In these days, after our January 6th ‘whatever you call it,’ I can’t say that I’m in disagreement with setting limitations on the intolerant. Of course we don’t want to live in a society that suppresses free speech or becomes like Putin’s Russia. But we are living in an American Republic where a portion of those who are (or used to be) Republicans are refusing as legitimate any politics but their own. I’m all for a healthy Republican Party, because we need to balance the progressivist Democratic tendencies that are rising. But I can also no longer pretend or unsay this reality with Republican friends who choose to unsee the intolerant amongst us.


We the People… More of us need to be willing to come out of the silences we prefer, and move into the choppy terrain of bounding the intolerant, for the sake of tolerance, precisely for the free society we all desire. Yes, it’s paradoxical. Yes, the human mind resists the feeling of tension, trying to hold onto both sides the illogical-logic (for the sake of tolerance, being intolerant of the intolerant). Flattening the paradox leads to aggression, perchance even the war the intolerant want. Do we play into the hands of the intolerant, giving them what they want by our silences?

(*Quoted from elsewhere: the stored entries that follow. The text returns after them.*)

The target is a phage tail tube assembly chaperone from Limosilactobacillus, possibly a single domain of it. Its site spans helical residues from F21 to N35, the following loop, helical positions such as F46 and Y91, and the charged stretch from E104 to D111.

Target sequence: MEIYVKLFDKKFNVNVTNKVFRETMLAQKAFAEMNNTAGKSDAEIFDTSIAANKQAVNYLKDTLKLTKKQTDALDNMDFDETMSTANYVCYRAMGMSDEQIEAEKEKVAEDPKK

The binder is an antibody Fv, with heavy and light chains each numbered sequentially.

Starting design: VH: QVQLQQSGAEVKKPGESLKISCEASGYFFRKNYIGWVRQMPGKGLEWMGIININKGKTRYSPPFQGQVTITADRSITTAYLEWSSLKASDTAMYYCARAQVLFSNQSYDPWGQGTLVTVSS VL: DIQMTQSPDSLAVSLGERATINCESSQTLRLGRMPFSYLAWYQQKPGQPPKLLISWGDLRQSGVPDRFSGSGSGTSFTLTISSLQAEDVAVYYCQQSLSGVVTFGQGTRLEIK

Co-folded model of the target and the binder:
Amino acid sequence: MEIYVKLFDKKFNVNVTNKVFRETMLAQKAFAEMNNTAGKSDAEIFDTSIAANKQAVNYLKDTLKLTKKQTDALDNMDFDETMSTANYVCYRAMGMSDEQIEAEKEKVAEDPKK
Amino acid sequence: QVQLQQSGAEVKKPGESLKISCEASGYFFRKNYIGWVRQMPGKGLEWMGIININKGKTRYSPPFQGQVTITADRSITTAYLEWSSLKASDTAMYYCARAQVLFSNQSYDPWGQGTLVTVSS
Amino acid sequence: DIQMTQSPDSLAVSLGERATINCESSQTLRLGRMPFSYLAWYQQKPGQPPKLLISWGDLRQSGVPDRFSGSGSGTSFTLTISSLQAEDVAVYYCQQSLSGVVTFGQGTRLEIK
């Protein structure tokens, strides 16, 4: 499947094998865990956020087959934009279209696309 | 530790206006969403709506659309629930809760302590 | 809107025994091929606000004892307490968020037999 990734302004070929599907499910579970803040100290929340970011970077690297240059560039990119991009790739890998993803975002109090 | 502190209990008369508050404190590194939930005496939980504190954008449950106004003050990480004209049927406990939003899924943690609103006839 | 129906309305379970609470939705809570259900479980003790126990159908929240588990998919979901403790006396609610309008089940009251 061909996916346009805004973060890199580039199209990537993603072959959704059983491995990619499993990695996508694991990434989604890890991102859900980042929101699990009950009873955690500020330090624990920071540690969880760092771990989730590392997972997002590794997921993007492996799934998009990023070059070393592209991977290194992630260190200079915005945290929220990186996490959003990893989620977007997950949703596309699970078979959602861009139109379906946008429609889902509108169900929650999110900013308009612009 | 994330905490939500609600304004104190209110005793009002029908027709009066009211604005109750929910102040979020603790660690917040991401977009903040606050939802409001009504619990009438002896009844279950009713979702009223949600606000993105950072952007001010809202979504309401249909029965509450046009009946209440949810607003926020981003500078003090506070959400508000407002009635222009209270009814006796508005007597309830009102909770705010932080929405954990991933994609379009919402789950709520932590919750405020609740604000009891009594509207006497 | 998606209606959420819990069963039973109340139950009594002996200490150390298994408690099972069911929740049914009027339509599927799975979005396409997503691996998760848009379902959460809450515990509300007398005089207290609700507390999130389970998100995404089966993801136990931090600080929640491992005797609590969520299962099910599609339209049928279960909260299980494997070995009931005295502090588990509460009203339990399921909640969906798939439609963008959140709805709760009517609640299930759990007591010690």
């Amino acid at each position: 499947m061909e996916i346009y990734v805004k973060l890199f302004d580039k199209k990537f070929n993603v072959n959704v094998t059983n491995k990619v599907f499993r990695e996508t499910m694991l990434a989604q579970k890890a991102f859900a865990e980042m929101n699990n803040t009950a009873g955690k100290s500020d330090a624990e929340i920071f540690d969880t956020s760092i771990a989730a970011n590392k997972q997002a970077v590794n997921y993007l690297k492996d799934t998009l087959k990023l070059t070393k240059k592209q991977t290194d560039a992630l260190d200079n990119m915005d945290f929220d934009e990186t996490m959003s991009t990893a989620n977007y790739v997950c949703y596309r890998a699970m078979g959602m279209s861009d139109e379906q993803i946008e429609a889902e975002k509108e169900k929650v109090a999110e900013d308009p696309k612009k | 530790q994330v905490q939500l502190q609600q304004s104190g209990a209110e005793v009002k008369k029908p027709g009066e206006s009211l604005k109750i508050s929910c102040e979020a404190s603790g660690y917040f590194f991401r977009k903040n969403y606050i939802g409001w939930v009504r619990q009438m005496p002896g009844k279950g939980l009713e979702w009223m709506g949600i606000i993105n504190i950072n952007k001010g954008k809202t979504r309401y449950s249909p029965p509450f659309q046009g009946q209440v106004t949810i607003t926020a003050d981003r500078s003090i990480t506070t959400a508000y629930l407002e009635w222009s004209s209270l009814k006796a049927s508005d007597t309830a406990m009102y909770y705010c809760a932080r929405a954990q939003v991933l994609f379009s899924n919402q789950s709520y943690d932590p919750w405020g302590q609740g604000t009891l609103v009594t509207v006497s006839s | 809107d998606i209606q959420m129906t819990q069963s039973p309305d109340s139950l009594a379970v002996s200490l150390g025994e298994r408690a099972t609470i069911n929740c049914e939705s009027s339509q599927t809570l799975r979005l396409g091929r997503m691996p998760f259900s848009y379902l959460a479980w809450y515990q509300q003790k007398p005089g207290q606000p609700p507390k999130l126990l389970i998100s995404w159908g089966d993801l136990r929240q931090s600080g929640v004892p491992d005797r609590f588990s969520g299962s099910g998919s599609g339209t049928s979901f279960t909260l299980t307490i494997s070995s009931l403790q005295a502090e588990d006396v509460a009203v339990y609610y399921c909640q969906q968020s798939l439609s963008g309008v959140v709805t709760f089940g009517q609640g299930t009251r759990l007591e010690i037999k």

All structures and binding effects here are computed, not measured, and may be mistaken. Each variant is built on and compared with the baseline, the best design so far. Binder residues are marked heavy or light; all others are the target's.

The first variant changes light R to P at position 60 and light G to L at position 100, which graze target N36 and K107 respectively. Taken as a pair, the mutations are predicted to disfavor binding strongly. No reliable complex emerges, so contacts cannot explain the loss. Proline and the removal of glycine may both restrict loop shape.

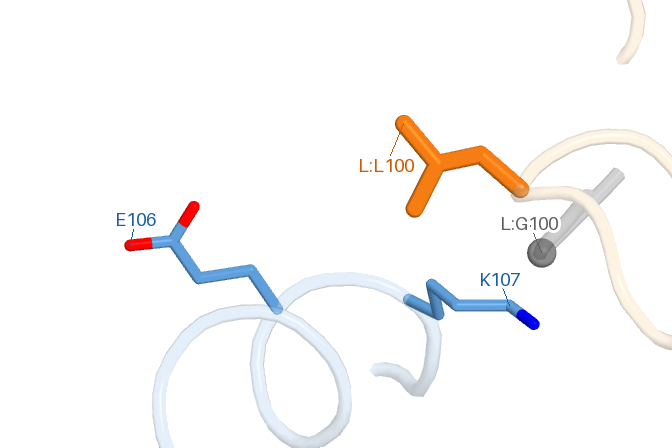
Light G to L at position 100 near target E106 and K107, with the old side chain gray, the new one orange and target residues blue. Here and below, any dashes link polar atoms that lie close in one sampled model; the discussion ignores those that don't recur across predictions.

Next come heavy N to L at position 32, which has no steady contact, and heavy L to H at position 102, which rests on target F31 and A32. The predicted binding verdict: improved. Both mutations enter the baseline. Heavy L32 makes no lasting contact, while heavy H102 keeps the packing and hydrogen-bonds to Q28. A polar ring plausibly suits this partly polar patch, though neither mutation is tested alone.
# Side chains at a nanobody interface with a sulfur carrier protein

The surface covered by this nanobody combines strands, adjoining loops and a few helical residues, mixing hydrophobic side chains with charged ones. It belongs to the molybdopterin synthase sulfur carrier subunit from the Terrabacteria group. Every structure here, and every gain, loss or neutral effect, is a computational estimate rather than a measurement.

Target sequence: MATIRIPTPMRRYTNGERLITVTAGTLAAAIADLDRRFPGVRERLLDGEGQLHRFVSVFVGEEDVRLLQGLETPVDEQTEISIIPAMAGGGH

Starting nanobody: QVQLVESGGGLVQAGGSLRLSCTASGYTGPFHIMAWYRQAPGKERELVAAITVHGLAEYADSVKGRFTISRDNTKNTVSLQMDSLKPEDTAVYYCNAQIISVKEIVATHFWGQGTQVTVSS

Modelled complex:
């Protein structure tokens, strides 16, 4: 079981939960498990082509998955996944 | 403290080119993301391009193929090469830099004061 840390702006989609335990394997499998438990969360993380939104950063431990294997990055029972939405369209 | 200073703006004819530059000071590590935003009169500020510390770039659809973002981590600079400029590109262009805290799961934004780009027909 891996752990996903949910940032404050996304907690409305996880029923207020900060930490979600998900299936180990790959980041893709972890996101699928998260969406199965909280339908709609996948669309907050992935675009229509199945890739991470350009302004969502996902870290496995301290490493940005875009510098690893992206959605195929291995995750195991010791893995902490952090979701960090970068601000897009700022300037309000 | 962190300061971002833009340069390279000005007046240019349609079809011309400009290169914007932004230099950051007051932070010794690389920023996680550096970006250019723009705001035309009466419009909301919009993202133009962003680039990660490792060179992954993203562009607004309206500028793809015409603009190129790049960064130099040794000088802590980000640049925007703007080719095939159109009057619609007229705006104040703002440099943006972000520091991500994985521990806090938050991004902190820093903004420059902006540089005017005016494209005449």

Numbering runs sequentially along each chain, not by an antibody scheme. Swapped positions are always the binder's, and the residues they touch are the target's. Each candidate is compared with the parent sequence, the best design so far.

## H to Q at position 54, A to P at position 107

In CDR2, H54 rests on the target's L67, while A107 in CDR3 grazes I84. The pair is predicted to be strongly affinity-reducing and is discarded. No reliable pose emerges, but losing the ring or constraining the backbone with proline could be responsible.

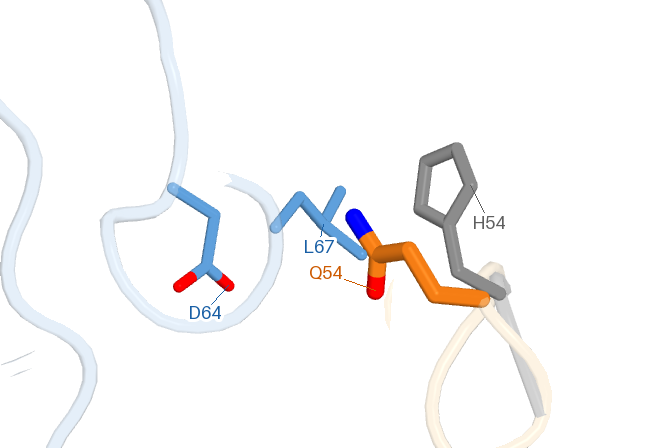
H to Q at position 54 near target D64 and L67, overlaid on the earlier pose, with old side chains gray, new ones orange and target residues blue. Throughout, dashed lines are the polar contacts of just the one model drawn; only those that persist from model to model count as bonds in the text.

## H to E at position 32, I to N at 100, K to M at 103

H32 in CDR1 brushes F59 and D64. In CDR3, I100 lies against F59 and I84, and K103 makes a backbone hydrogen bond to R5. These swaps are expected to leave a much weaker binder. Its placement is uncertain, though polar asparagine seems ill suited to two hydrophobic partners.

Consciously choosing intolerance of the intolerant, however, is an active, tensive, necessarily repetitive investment of personal energy on behalf of others, on behalf of the whole. It takes effort and consciousness, not reactivity and war. It takes a calm steadiness of spirit, not an enraged mentality or mob, incited by a strong-man needing chaos to know who he is.


It’s exhausting for tolerant souls to become intolerant, for the sake of tolerance. So...let’s get exhausted, fiercely, together, shall we?